• _Work instructions_
Return every line of the data that contains the string "pairing".

(Records from a collection)

• • • •

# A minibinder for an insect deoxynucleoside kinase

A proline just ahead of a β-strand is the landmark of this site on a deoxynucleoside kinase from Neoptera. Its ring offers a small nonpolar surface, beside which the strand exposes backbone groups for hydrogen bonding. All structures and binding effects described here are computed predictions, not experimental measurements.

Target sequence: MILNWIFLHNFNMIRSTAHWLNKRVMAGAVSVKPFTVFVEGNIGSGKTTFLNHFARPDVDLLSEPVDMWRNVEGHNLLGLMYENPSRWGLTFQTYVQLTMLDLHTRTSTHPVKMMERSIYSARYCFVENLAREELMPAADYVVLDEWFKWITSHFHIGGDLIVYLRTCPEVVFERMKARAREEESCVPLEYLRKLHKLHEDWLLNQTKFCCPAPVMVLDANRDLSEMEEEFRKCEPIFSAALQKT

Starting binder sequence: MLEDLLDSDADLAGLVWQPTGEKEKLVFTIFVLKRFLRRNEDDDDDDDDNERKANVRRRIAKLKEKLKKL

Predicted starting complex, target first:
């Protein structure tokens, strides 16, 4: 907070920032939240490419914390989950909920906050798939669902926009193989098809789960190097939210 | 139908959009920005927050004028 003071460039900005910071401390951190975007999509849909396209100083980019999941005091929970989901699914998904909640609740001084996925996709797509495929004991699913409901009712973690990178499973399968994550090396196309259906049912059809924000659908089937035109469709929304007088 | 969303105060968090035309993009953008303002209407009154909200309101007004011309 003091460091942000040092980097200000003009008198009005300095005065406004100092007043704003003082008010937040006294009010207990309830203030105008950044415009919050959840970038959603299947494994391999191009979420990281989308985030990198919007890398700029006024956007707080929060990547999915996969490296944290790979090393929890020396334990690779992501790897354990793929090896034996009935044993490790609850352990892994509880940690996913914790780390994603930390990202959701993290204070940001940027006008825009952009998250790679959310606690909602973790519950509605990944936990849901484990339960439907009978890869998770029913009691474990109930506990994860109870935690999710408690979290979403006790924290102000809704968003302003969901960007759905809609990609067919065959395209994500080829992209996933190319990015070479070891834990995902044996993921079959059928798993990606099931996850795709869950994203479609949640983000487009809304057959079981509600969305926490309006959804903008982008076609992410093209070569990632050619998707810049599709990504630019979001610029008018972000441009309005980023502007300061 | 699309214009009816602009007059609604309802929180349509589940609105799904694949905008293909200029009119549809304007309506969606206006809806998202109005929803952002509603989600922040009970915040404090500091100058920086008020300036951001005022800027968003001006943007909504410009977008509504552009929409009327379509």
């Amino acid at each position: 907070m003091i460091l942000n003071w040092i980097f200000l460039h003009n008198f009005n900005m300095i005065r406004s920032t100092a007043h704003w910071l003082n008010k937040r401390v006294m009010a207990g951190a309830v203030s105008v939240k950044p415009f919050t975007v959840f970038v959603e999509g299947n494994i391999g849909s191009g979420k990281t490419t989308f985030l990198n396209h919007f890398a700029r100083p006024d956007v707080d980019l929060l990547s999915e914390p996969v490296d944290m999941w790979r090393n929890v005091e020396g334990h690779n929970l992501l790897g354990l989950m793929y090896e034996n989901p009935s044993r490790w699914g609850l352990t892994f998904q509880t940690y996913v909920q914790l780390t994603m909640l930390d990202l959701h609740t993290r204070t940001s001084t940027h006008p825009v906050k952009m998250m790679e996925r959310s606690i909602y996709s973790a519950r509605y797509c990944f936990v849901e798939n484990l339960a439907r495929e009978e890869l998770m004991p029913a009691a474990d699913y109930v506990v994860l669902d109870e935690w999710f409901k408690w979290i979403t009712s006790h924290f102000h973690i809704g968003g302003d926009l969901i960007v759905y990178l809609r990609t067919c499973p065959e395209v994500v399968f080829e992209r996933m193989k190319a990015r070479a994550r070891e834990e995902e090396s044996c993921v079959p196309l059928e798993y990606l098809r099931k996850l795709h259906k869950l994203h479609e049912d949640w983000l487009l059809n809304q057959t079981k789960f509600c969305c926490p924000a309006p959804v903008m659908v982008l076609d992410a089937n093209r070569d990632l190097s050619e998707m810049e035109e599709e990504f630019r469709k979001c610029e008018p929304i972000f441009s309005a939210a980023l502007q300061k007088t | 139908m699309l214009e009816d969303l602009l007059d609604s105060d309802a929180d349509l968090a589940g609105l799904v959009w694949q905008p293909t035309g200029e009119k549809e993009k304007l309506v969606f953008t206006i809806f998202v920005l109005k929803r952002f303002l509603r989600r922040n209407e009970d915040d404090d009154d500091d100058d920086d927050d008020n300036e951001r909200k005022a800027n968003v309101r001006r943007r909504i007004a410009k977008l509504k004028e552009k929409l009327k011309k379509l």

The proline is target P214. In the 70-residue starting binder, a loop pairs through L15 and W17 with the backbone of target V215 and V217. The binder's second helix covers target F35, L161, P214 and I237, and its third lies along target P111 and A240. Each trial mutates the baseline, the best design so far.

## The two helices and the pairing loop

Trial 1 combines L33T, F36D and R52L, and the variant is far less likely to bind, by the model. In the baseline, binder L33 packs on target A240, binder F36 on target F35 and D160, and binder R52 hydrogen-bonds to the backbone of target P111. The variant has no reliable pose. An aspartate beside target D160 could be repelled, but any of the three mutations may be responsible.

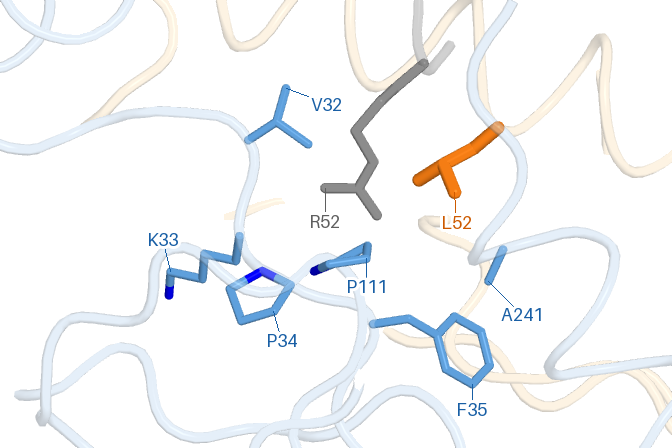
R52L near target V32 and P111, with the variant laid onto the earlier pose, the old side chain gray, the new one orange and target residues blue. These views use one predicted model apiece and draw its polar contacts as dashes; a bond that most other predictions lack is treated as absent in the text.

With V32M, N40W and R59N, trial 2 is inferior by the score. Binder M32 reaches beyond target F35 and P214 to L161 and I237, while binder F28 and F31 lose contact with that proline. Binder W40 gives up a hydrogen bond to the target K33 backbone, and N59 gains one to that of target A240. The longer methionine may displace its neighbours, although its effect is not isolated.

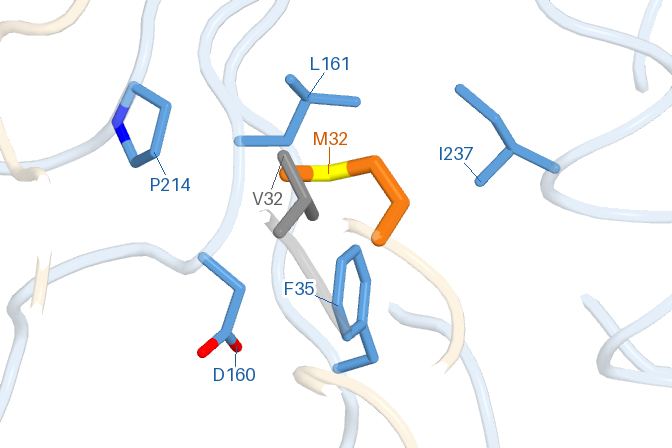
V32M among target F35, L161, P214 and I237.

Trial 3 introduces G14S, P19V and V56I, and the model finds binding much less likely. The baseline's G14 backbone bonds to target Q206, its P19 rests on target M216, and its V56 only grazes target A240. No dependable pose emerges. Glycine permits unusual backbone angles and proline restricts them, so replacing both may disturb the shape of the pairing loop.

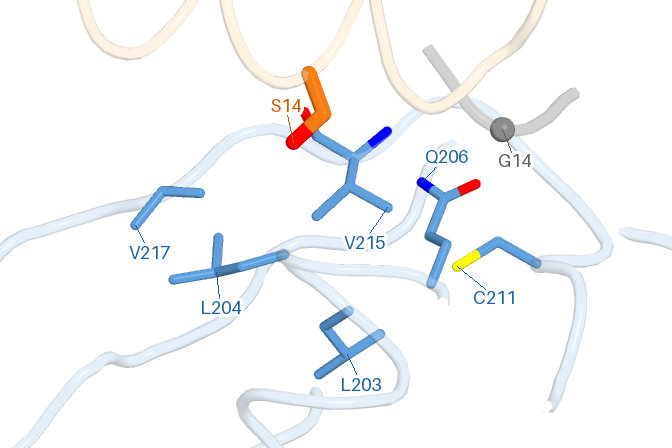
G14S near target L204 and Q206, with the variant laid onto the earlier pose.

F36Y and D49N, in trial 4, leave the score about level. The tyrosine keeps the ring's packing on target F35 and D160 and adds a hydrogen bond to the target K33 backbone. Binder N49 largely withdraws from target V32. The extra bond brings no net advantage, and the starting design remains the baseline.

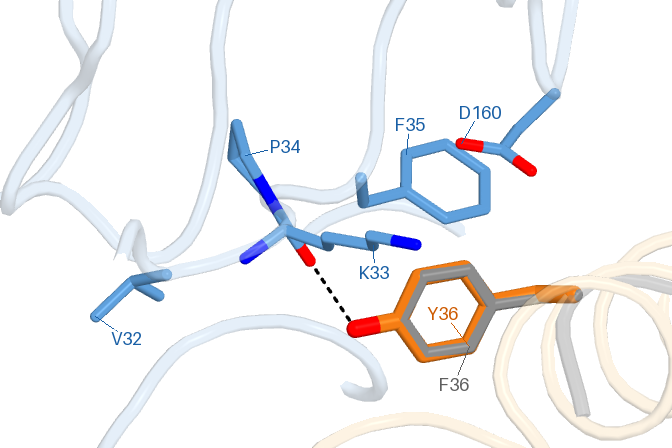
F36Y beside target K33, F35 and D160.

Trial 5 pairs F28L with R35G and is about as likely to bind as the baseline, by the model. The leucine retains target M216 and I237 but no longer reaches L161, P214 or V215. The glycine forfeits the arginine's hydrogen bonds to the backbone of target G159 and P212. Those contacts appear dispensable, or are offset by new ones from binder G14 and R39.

• • • •

• _Your response_
## The two helices and the pairing loop
Trial 3 introduces G14S, P19V and V56I, and the model finds binding much less likely. The baseline's G14 backbone bonds to target Q206, its P19 rests on target M216, and its V56 only grazes target A240. No dependable pose emerges. Glycine permits unusual backbone angles and proline restricts them, so replacing both may disturb the shape of the pairing loop.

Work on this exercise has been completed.